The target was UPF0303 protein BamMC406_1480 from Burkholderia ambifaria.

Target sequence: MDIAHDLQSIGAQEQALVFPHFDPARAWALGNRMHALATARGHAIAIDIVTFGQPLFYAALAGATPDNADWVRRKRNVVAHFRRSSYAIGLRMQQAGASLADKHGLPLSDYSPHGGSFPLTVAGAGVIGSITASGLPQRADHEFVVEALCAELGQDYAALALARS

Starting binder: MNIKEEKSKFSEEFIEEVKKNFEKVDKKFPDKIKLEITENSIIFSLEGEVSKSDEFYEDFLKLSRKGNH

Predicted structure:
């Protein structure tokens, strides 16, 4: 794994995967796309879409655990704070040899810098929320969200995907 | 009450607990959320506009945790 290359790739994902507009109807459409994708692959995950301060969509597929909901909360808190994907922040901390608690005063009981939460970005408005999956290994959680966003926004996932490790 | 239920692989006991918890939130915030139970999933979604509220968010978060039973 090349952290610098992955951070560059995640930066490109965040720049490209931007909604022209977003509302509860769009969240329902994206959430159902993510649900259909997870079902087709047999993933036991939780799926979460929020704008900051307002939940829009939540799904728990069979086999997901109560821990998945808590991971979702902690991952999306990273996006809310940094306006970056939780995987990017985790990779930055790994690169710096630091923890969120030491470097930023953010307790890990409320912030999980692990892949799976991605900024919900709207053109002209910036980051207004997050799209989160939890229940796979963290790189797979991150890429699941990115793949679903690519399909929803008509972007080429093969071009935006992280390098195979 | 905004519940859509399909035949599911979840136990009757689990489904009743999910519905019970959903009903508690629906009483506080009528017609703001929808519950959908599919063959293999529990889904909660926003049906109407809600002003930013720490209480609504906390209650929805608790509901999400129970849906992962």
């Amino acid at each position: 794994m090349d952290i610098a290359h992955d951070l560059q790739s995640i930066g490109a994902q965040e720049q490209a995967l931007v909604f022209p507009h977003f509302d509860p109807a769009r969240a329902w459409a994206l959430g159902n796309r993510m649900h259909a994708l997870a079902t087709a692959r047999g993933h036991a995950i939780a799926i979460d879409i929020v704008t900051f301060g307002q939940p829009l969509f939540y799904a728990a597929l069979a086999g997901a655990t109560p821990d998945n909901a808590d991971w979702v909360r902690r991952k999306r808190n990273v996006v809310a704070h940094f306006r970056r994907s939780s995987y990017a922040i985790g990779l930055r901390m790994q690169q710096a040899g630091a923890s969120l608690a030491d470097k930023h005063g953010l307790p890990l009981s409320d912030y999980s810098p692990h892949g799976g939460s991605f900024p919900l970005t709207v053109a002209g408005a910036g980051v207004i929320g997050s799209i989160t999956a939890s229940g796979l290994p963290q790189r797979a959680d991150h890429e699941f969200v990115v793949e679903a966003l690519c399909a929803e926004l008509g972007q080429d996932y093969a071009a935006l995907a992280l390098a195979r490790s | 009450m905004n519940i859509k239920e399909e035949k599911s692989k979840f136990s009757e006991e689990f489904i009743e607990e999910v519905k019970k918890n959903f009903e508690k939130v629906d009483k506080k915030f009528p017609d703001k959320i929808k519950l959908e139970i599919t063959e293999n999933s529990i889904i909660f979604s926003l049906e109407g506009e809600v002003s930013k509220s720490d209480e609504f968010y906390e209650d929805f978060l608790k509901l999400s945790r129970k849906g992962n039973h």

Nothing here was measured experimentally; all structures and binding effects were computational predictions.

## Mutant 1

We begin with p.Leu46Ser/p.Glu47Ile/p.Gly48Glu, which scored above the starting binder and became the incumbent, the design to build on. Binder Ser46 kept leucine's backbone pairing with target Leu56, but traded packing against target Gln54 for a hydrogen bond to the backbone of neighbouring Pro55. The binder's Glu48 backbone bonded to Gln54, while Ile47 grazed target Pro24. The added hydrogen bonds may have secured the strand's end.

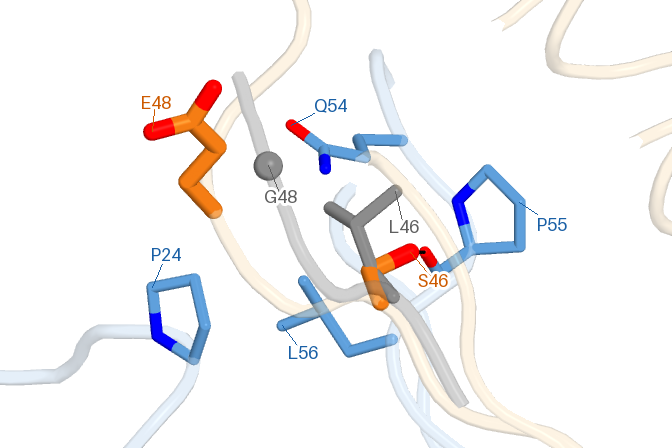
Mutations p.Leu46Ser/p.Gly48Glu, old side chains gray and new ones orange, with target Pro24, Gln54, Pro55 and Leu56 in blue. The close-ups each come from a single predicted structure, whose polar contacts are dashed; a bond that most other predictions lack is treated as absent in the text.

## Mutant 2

◇ ◇ ◇

**PROBLEM DESCRIPTION:**
Where a line of the entries above holds the word "binder", return that line.

**EXERCISE RESPONSE:**
Starting binder: MNIKEEKSKFSEEFIEEVKKNFEKVDKKFPDKIKLEITENSIIFSLEGEVSKSDEFYEDFLKLSRKGNH
We begin with p.Leu46Ser/p.Glu47Ile/p.Gly48Glu, which scored above the starting binder and became the incumbent, the design to build on. Binder Ser46 kept leucine's backbone pairing with target Leu56, but traded packing against target Gln54 for a hydrogen bond to the backbone of neighbouring Pro55. The binder's Glu48 backbone bonded to Gln54, while Ile47 grazed target Pro24. The added hydrogen bonds may have secured the strand's end.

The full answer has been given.